▼
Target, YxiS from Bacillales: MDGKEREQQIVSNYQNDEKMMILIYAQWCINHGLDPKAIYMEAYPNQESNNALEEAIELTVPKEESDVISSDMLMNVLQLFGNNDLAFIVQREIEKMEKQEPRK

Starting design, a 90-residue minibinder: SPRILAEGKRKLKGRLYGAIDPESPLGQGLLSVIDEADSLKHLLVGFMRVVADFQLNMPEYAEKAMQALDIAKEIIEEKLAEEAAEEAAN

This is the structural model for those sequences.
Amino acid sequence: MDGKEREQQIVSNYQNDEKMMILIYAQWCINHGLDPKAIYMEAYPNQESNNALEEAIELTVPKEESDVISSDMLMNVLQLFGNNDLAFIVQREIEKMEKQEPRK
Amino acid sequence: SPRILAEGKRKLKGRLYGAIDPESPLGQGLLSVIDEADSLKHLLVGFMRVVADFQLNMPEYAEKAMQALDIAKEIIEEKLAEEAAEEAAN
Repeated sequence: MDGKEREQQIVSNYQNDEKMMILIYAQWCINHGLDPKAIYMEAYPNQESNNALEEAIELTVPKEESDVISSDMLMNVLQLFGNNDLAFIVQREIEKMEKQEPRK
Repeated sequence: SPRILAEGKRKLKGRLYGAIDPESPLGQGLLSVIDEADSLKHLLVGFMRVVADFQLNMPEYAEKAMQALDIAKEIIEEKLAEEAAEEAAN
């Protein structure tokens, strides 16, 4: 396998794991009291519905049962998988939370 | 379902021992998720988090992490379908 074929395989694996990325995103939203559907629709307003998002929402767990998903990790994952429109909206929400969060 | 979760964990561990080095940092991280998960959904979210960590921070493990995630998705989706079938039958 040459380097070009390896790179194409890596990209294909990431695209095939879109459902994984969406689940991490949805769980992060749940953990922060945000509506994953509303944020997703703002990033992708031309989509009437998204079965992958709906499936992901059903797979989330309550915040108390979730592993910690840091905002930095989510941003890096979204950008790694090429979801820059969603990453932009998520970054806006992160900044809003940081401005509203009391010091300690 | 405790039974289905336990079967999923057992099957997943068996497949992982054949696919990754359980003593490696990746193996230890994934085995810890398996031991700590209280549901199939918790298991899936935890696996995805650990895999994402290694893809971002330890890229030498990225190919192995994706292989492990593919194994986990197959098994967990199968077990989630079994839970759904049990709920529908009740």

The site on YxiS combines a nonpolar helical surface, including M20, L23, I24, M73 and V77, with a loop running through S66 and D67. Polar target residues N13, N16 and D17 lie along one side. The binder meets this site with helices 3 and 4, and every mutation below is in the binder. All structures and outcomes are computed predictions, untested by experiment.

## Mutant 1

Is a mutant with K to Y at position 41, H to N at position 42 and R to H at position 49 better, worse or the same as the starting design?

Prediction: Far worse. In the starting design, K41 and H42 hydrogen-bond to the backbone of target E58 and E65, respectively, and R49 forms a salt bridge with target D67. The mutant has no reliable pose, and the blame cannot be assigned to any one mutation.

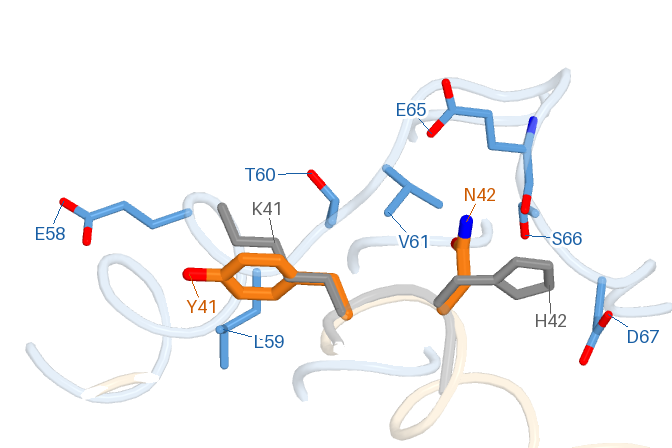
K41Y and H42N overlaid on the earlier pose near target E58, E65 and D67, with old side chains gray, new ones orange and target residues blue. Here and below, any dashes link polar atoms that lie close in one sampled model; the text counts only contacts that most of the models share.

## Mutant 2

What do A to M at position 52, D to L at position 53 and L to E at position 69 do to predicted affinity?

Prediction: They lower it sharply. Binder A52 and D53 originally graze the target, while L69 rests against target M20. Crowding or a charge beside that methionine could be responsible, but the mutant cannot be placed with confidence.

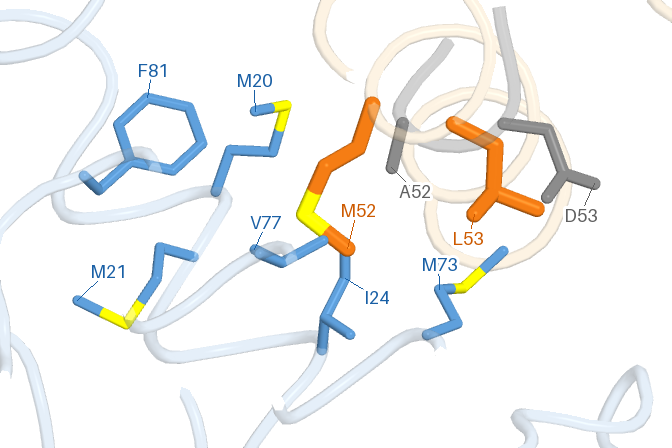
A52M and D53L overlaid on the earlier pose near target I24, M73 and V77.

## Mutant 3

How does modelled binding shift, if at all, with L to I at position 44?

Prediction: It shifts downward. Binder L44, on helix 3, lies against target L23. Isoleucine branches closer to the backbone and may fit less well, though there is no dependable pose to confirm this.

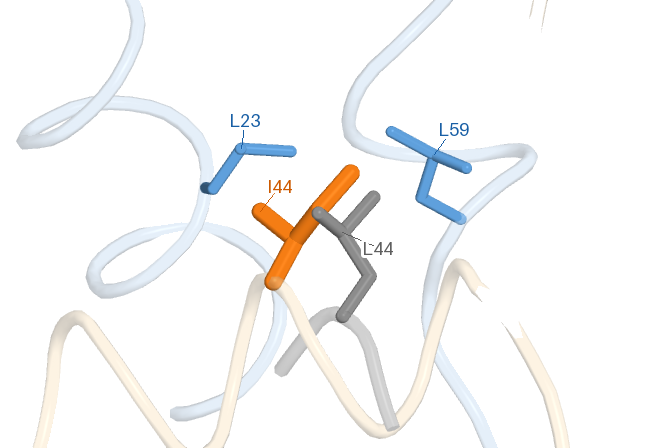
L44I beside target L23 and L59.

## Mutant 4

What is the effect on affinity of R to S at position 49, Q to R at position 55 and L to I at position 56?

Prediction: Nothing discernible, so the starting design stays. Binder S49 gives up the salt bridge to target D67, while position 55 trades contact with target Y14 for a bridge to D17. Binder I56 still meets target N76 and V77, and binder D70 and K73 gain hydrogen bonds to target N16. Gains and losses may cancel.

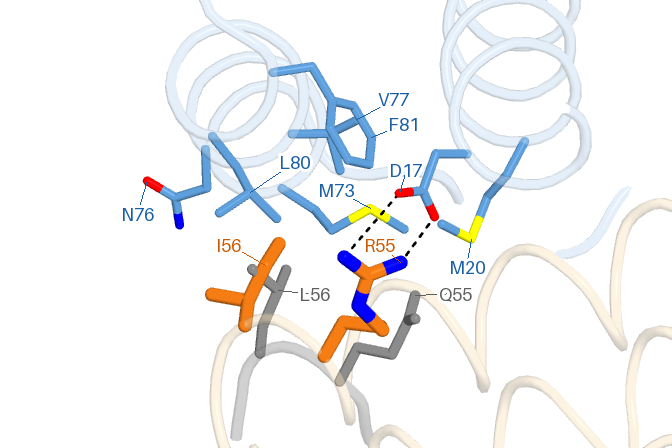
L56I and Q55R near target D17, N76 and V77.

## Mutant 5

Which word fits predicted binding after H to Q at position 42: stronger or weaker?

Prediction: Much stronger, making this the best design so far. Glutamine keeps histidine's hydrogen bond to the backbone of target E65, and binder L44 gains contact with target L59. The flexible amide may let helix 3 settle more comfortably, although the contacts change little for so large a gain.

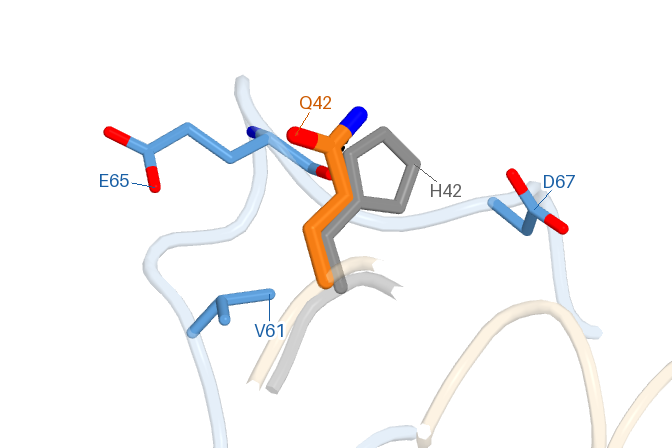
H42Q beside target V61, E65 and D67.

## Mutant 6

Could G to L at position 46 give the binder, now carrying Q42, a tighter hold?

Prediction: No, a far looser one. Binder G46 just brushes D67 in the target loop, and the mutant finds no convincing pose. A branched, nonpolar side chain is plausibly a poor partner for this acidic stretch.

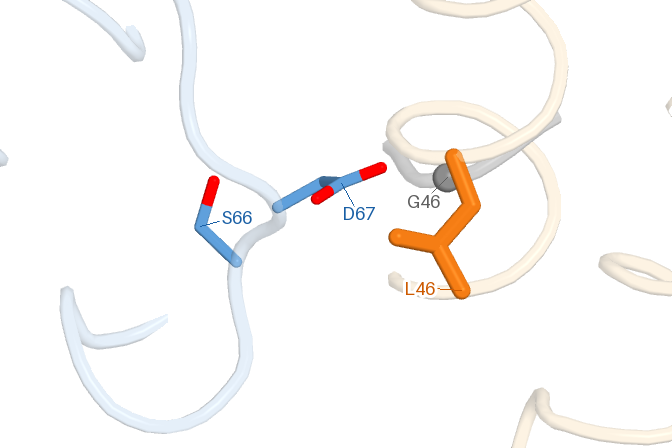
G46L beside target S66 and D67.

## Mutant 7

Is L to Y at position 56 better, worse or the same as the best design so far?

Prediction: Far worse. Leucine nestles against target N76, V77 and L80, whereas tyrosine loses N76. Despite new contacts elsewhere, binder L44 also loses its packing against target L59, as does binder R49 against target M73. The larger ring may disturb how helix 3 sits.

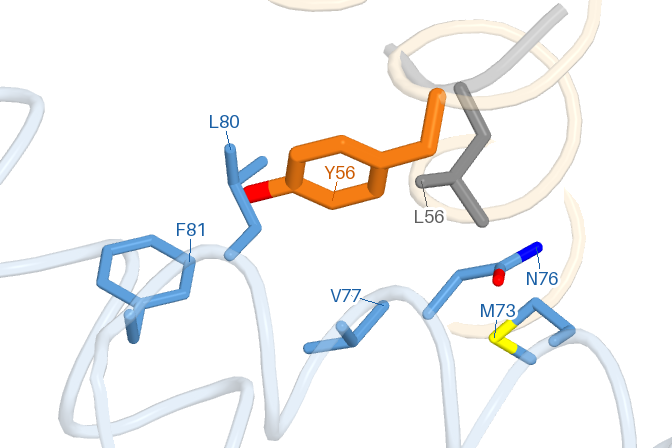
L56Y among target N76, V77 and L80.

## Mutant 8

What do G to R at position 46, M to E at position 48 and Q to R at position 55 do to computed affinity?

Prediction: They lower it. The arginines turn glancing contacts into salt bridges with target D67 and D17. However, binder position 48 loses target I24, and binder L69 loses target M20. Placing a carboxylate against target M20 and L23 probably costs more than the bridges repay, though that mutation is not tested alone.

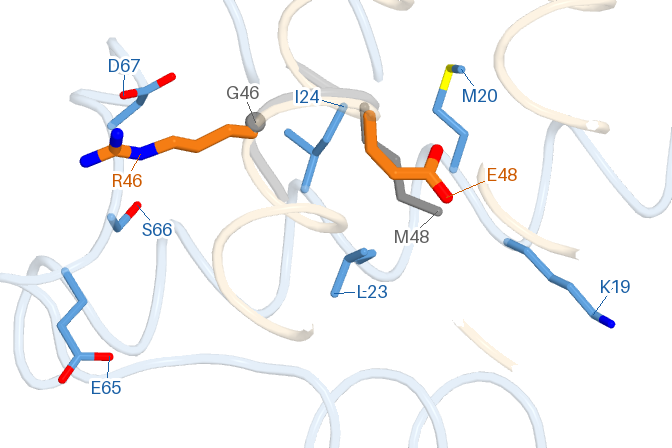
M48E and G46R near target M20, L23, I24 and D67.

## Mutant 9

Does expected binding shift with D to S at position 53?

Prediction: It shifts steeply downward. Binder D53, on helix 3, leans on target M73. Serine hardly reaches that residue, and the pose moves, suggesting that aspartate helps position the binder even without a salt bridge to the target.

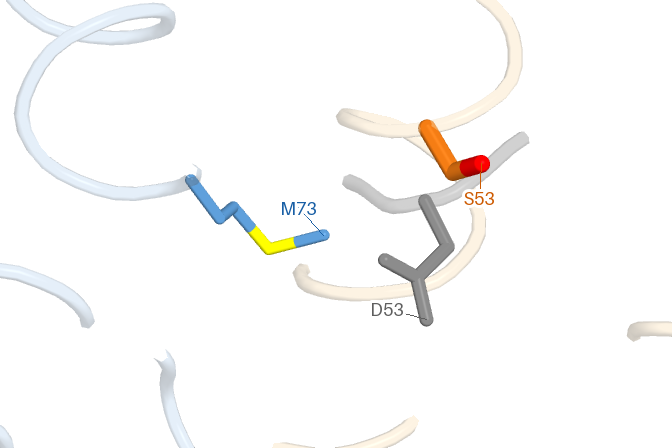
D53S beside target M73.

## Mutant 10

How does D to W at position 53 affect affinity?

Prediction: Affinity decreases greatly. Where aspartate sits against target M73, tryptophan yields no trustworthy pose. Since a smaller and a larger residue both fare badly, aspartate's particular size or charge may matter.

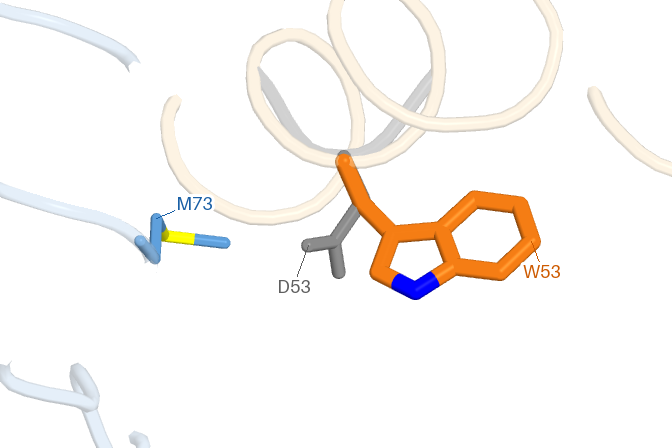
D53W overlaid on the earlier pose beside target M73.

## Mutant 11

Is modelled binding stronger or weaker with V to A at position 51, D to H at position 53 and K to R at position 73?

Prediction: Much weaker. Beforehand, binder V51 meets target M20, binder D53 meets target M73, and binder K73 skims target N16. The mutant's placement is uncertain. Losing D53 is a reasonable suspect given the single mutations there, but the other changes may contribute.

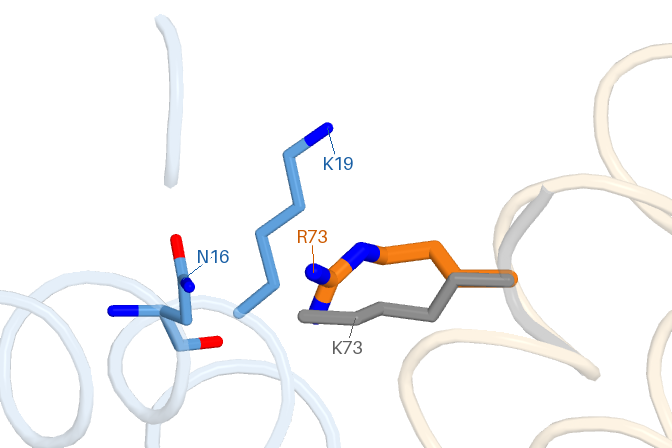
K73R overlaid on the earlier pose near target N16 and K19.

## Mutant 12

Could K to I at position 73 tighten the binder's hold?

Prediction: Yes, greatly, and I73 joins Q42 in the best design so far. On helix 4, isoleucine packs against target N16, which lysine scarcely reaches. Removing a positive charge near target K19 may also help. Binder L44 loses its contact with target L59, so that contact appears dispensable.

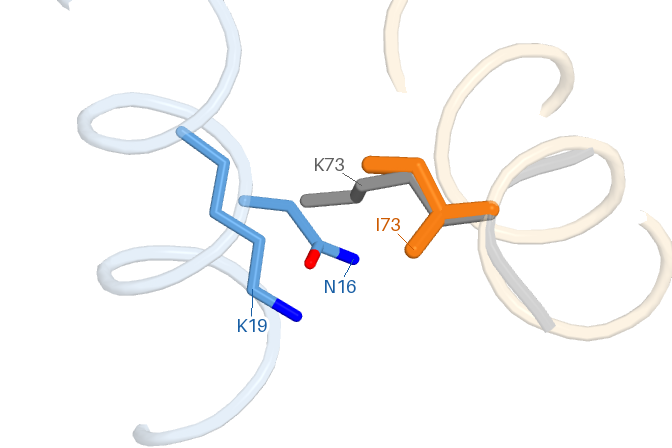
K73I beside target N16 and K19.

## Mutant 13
▲
Exercise objective: Restate the whole listing above exactly, please, omitting every image.

Reply to the exercise:
Target, YxiS from Bacillales: MDGKEREQQIVSNYQNDEKMMILIYAQWCINHGLDPKAIYMEAYPNQESNNALEEAIELTVPKEESDVISSDMLMNVLQLFGNNDLAFIVQREIEKMEKQEPRK

Starting design, a 90-residue minibinder: SPRILAEGKRKLKGRLYGAIDPESPLGQGLLSVIDEADSLKHLLVGFMRVVADFQLNMPEYAEKAMQALDIAKEIIEEKLAEEAAEEAAN

This is the structural model for those sequences.
Amino acid sequence: MDGKEREQQIVSNYQNDEKMMILIYAQWCINHGLDPKAIYMEAYPNQESNNALEEAIELTVPKEESDVISSDMLMNVLQLFGNNDLAFIVQREIEKMEKQEPRK
Amino acid sequence: SPRILAEGKRKLKGRLYGAIDPESPLGQGLLSVIDEADSLKHLLVGFMRVVADFQLNMPEYAEKAMQALDIAKEIIEEKLAEEAAEEAAN
Repeated sequence: MDGKEREQQIVSNYQNDEKMMILIYAQWCINHGLDPKAIYMEAYPNQESNNALEEAIELTVPKEESDVISSDMLMNVLQLFGNNDLAFIVQREIEKMEKQEPRK
Repeated sequence: SPRILAEGKRKLKGRLYGAIDPESPLGQGLLSVIDEADSLKHLLVGFMRVVADFQLNMPEYAEKAMQALDIAKEIIEEKLAEEAAEEAAN
């Protein structure tokens, strides 16, 4: 396998794991009291519905049962998988939370 | 379902021992998720988090992490379908 074929395989694996990325995103939203559907629709307003998002929402767990998903990790994952429109909206929400969060 | 979760964990561990080095940092991280998960959904979210960590921070493990995630998705989706079938039958 040459380097070009390896790179194409890596990209294909990431695209095939879109459902994984969406689940991490949805769980992060749940953990922060945000509506994953509303944020997703703002990033992708031309989509009437998204079965992958709906499936992901059903797979989330309550915040108390979730592993910690840091905002930095989510941003890096979204950008790694090429979801820059969603990453932009998520970054806006992160900044809003940081401005509203009391010091300690 | 405790039974289905336990079967999923057992099957997943068996497949992982054949696919990754359980003593490696990746193996230890994934085995810890398996031991700590209280549901199939918790298991899936935890696996995805650990895999994402290694893809971002330890890229030498990225190919192995994706292989492990593919194994986990197959098994967990199968077990989630079994839970759904049990709920529908009740």

The site on YxiS combines a nonpolar helical surface, including M20, L23, I24, M73 and V77, with a loop running through S66 and D67. Polar target residues N13, N16 and D17 lie along one side. The binder meets this site with helices 3 and 4, and every mutation below is in the binder. All structures and outcomes are computed predictions, untested by experiment.

## Mutant 1

Is a mutant with K to Y at position 41, H to N at position 42 and R to H at position 49 better, worse or the same as the starting design?

Prediction: Far worse. In the starting design, K41 and H42 hydrogen-bond to the backbone of target E58 and E65, respectively, and R49 forms a salt bridge with target D67. The mutant has no reliable pose, and the blame cannot be assigned to any one mutation.

K41Y and H42N overlaid on the earlier pose near target E58, E65 and D67, with old side chains gray, new ones orange and target residues blue. Here and below, any dashes link polar atoms that lie close in one sampled model; the text counts only contacts that most of the models share.

## Mutant 2

What do A to M at position 52, D to L at position 53 and L to E at position 69 do to predicted affinity?

Prediction: They lower it sharply. Binder A52 and D53 originally graze the target, while L69 rests against target M20. Crowding or a charge beside that methionine could be responsible, but the mutant cannot be placed with confidence.

A52M and D53L overlaid on the earlier pose near target I24, M73 and V77.

## Mutant 3

How does modelled binding shift, if at all, with L to I at position 44?

Prediction: It shifts downward. Binder L44, on helix 3, lies against target L23. Isoleucine branches closer to the backbone and may fit less well, though there is no dependable pose to confirm this.

L44I beside target L23 and L59.

## Mutant 4

What is the effect on affinity of R to S at position 49, Q to R at position 55 and L to I at position 56?

Prediction: Nothing discernible, so the starting design stays. Binder S49 gives up the salt bridge to target D67, while position 55 trades contact with target Y14 for a bridge to D17. Binder I56 still meets target N76 and V77, and binder D70 and K73 gain hydrogen bonds to target N16. Gains and losses may cancel.

L56I and Q55R near target D17, N76 and V77.

## Mutant 5

Which word fits predicted binding after H to Q at position 42: stronger or weaker?

Prediction: Much stronger, making this the best design so far. Glutamine keeps histidine's hydrogen bond to the backbone of target E65, and binder L44 gains contact with target L59. The flexible amide may let helix 3 settle more comfortably, although the contacts change little for so large a gain.

H42Q beside target V61, E65 and D67.

## Mutant 6

Could G to L at position 46 give the binder, now carrying Q42, a tighter hold?

Prediction: No, a far looser one. Binder G46 just brushes D67 in the target loop, and the mutant finds no convincing pose. A branched, nonpolar side chain is plausibly a poor partner for this acidic stretch.

G46L beside target S66 and D67.

## Mutant 7

Is L to Y at position 56 better, worse or the same as the best design so far?

Prediction: Far worse. Leucine nestles against target N76, V77 and L80, whereas tyrosine loses N76. Despite new contacts elsewhere, binder L44 also loses its packing against target L59, as does binder R49 against target M73. The larger ring may disturb how helix 3 sits.

L56Y among target N76, V77 and L80.

## Mutant 8

What do G to R at position 46, M to E at position 48 and Q to R at position 55 do to computed affinity?

Prediction: They lower it. The arginines turn glancing contacts into salt bridges with target D67 and D17. However, binder position 48 loses target I24, and binder L69 loses target M20. Placing a carboxylate against target M20 and L23 probably costs more than the bridges repay, though that mutation is not tested alone.

M48E and G46R near target M20, L23, I24 and D67.

## Mutant 9

Does expected binding shift with D to S at position 53?

Prediction: It shifts steeply downward. Binder D53, on helix 3, leans on target M73. Serine hardly reaches that residue, and the pose moves, suggesting that aspartate helps position the binder even without a salt bridge to the target.

D53S beside target M73.

## Mutant 10

How does D to W at position 53 affect affinity?

Prediction: Affinity decreases greatly. Where aspartate sits against target M73, tryptophan yields no trustworthy pose. Since a smaller and a larger residue both fare badly, aspartate's particular size or charge may matter.

D53W overlaid on the earlier pose beside target M73.

## Mutant 11

Is modelled binding stronger or weaker with V to A at position 51, D to H at position 53 and K to R at position 73?

Prediction: Much weaker. Beforehand, binder V51 meets target M20, binder D53 meets target M73, and binder K73 skims target N16. The mutant's placement is uncertain. Losing D53 is a reasonable suspect given the single mutations there, but the other changes may contribute.

K73R overlaid on the earlier pose near target N16 and K19.

## Mutant 12

Could K to I at position 73 tighten the binder's hold?

Prediction: Yes, greatly, and I73 joins Q42 in the best design so far. On helix 4, isoleucine packs against target N16, which lysine scarcely reaches. Removing a positive charge near target K19 may also help. Binder L44 loses its contact with target L59, so that contact appears dispensable.

K73I beside target N16 and K19.

## Mutant 13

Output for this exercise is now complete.